This study was conducted during 2020–2021 on two thoroughbred horse farms (designated as A and B) in the state of Victoria, Australia where resident veterinarians were interested in participating. Farm A is located 200 km north of Melbourne and has approximately 600 horses. Horses of all ages (adults, yearlings and weanlings) are dewormed based on average group FEC (i.e. 10 faecal samples are randomly collected from each paddock and a FEC is performed on each sample). If the average EPG of faeces exceeds 500 EPG, all horses in the paddock are dewormed and the dose of anthelmintic is calculated according to herd-estimated average body weight in each age category. IVM and abamectin (ABM) and various anthelmintic combinations (oxfendazole and pyrantel [OFZ + PYR] and ABM and morantel [ABM + MOR]) have been used in the last 5 years (2015–2020), while a combination of ABM and MOR has been used for all age groups of horses in the last year (2019). Continuous grazing (i.e. set stocking) is used at the farm and horses are not moved out of the paddocks.

Farm B is located 110 km east of Melbourne and has approximately 60 thoroughbred horses. Adult horses on this farm are dewormed based on FEC surveillance: horses with a FEC > 500 EPG are dewormed. On this farm, young horses are dewormed routinely every 8–10 weeks, with the dose of anthelmintic for an individual horse calculated based on actual body weight. In the last year (2019), MOX was used to deworm all age groups of horses. On Farm B, alternate grazing is used, and horses are periodically moved from one paddock to the other and replaced with cattle and alpacas.

Anthelmintic treatment and sample collection

Prior to the start of the study, FECs were performed at both farms to ascertain the worm egg count threshold required for the study. Anthelmintic dosage was calculated based on the individual horse body weight (Farm B) or weight of the heaviest animal within a treatment group (Farm A) and was administered as per the manufacturers’ recommendations. The administration of anthelmintics and the collection of faecal samples (directly from the rectum of the horses where possible) were performed by the resident farm veterinarians in the presence of the authors.

In the first trial conducted on Farm A, 30 weanlings (aged 7–8 months; male = 12; female =  18) were selected and randomly divided into six groups (5 animals in each group) after fulfilling the inclusion criteria as outlined above. Five groups were treated with a single or a combination of anthelmintics, including OFZ, ABM, MOX, OFZ + PYR and ABM + MOR at recommended doses while the sixth group was an untreated control group (Table 1). For MOX, a formulation with a combination of praziquantel (PZQ) and MOX was used.

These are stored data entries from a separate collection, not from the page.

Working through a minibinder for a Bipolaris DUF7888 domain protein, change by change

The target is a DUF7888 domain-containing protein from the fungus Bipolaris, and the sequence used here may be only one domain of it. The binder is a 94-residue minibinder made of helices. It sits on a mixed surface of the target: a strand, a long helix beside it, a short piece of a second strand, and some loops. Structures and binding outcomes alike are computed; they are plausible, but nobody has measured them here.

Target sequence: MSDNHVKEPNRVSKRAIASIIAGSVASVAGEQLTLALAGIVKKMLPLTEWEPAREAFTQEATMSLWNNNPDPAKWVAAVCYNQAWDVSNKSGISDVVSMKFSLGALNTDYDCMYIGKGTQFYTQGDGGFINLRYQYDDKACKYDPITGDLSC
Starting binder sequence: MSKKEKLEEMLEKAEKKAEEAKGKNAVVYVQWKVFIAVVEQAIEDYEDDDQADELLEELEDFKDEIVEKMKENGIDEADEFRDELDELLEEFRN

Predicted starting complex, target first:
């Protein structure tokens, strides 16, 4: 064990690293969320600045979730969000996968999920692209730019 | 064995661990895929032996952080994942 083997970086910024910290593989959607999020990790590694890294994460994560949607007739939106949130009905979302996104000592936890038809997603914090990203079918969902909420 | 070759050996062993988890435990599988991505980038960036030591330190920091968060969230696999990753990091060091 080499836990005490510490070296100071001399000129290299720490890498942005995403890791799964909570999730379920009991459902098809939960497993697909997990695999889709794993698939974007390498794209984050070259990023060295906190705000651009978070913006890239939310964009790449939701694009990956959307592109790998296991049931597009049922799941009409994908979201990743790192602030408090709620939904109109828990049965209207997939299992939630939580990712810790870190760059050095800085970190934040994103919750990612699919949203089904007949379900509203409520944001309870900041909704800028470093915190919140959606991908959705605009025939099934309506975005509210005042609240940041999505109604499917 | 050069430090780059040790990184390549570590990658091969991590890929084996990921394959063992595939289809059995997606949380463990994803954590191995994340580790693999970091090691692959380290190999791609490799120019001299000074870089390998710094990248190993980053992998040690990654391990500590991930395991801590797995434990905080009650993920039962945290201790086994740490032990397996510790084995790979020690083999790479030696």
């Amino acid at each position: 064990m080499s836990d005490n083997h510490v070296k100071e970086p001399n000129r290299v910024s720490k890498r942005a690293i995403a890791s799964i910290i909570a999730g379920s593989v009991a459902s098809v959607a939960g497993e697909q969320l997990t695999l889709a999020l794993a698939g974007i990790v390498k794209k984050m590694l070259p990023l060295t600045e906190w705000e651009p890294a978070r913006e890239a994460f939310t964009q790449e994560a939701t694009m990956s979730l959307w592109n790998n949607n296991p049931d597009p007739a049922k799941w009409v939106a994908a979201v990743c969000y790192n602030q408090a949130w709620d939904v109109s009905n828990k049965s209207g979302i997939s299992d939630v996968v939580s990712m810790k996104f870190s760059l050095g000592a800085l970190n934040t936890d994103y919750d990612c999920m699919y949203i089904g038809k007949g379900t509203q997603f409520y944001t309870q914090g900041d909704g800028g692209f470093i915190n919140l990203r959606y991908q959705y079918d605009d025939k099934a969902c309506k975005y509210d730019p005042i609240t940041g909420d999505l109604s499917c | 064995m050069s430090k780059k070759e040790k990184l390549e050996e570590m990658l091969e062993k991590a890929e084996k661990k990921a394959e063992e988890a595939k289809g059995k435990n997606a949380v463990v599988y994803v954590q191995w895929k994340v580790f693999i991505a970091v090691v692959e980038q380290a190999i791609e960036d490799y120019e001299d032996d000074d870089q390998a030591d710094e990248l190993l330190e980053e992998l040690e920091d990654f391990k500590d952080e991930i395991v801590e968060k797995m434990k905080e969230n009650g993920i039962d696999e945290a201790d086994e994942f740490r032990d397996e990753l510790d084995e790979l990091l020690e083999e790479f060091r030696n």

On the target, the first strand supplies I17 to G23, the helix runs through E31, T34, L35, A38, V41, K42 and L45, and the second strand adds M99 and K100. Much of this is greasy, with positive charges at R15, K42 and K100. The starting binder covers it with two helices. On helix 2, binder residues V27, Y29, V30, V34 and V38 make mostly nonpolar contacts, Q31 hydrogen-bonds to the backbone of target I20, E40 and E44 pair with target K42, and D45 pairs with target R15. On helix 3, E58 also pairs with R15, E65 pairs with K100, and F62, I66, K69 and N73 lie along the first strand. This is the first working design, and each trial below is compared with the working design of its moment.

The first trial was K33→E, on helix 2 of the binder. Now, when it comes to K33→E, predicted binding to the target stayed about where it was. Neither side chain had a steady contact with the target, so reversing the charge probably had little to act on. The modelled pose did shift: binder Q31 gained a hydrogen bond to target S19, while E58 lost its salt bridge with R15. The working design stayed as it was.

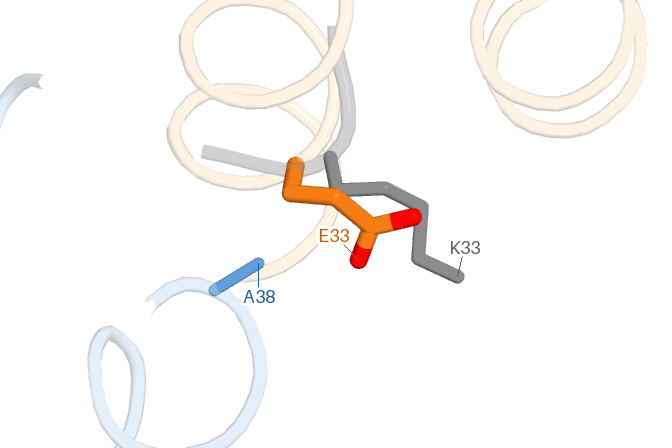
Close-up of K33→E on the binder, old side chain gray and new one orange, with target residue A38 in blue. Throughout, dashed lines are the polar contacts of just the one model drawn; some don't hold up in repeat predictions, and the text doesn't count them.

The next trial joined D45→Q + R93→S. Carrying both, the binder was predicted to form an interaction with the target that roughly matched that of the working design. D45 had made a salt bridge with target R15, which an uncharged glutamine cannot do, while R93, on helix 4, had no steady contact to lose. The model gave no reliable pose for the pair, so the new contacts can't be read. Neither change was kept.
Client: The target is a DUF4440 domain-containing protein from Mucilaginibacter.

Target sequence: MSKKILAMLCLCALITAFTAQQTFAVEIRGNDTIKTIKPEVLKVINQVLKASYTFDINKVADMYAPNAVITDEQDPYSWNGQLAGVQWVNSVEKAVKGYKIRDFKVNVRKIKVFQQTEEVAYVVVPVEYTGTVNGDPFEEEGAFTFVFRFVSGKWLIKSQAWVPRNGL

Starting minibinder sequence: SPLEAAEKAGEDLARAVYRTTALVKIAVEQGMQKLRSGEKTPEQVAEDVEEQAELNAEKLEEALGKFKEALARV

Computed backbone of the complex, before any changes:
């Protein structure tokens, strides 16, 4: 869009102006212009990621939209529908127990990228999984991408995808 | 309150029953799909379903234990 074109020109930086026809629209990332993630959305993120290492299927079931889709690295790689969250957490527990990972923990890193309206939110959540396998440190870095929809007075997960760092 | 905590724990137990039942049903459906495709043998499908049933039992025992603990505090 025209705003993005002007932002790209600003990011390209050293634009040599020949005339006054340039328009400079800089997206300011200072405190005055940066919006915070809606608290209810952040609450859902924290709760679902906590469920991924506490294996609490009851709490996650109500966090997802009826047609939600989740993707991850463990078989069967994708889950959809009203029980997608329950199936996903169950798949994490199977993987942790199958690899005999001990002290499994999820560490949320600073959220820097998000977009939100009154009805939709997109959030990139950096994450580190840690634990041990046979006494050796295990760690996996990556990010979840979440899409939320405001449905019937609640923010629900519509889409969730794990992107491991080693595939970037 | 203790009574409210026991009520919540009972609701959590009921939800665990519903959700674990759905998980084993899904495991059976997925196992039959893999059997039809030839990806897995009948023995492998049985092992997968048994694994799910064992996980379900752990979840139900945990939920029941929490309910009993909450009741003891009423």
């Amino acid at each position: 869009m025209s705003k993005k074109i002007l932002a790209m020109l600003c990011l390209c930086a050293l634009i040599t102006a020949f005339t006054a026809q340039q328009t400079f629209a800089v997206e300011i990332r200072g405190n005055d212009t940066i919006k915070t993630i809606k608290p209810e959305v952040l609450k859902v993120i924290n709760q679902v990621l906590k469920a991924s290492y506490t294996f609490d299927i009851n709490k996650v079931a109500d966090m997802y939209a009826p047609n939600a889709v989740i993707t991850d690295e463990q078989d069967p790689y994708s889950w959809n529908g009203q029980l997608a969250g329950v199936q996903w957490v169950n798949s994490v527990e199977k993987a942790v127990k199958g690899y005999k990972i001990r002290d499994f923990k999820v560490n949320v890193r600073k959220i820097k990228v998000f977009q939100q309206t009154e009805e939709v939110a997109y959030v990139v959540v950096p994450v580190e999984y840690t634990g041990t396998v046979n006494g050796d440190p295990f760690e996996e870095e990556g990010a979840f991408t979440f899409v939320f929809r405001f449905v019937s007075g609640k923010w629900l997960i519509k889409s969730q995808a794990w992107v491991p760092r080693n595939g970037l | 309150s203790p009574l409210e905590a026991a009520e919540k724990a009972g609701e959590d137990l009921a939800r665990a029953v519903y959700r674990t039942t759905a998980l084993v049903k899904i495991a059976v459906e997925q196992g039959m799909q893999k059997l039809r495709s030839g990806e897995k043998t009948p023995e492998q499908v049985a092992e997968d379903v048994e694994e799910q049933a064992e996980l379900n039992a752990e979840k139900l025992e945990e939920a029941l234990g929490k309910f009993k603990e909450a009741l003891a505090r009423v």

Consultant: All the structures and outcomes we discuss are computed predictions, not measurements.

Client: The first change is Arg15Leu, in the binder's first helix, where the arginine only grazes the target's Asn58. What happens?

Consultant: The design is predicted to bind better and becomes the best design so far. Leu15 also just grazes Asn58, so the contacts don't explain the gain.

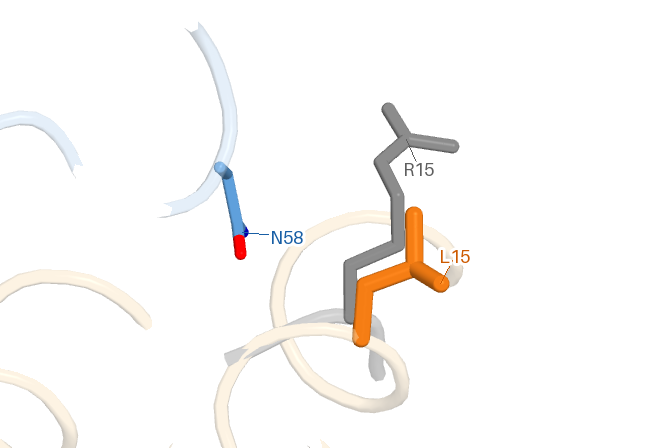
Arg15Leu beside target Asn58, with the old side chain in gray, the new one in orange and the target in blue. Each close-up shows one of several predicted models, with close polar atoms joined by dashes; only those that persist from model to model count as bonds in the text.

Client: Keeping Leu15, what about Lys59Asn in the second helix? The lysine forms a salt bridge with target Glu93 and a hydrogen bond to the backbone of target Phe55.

Given PZQ has no nematocidal activity, we designated this combination as MOX throughout the paper. Faecal samples were collected on day 0 (immediately prior to treatment) and then weekly (apart from week 4) until 6 weeks post-treatment (where no resistance was detected in the second or third weeks). On Farm B, 14 yearlings (aged 12–13 months; male = 3; female =  11) were selected and randomly divided into two groups (7 animals in each group). One group was treated with MOX and the second group was an untreated control group.

Table 1.

Details of anthelmintic drugs used in this study

Group Trial(s) Drugs Active ingredient Dose (per kg body weight)
Farm A 1 AMMO Rotational Wormer® (Ceva Animal Health Pty Ltd, Glenorie, NSW, Australia) Oxfendazole (OFZ) 10 mg
1 MecWorma & Bot® (International Animal Health Products, Huntingwood, NSW, Australia) Abamectin (ABM) 0.2 mg
1, 2 Strategy-T® (Virbac Australia Pty Ltd, Peakhurst, NSW, Australia) Oxfendazole and pyrantel (OFZ + PYR) 10 mg oxfendazole + 6.6 mg pyrantel base
1, 2 Equest® Plus Tape (Zoetis Australia Pty Ltd, Rhodes, NSW, Australia) Moxidectin and praziquantel (MOX + PZQ) 0.4 mg
1 MecWorma & Tape® (International Animal Health Products) Abamectin and morantel tartrate (ABM + MOR) 54 mg
2 AMMO Allwormer Wormer® (Ceva Animal Health Pty Ltd) Abamectin and morantel tartrate (ABM + MOR) 54 mg
1, 2 Untreated control
Farm B 1, 2 Equest® Plus Tape (Zoetis Australia, Pty Ltd) Moxidectin and praziquantel (MOX + PZQ) 0.4 mg
1, 2 Untreated control

Based on the findings of trial 1 on Farm A, the efficacies of MOX and ABM + MOR (Table 1) were re-tested in 15 weanlings (aged 5–6 months; male = 7; female =  8) 8 months after the first trial. For this purpose, the weanlings were divided into three groups (5 animals in each group), and two groups were treated with anthelmintics (MOX or ABM + MOR) while the third group was as an untreated control group. Similarly, a second trial was conducted on Farm B in which only the efficacy of MOX was re-tested in a group of 10 weanlings (aged 7–8 months; male = 3; female  =  7) 9 months after the first trial; the horses were divided into two groups (5 animals in each group), and one group was treated with MOX while the second group was an untreated control group.

Faecal egg counts

Faecal egg counts were carried out within 48 to 96 h of collection of faeces using the Modified McMaster technique [30]. Briefly, 4 g of faeces was mixed with 4 ml of water to make a homogeneous slurry which was then mixed with 52 ml of sucrose solution (specific gravity = 1.27; www.csrsugar.com.au) and homogenised using a spatula. Following homogenisation, a sample (volume = 1 ml) was pipetted into two chambers of a Whitlock egg counting slide (www.whitlock.com.au). After 10 min, eggs were counted using a compound light microscope. A multiplication factor of 15 for this method was applied to calculate the number of eggs per gram.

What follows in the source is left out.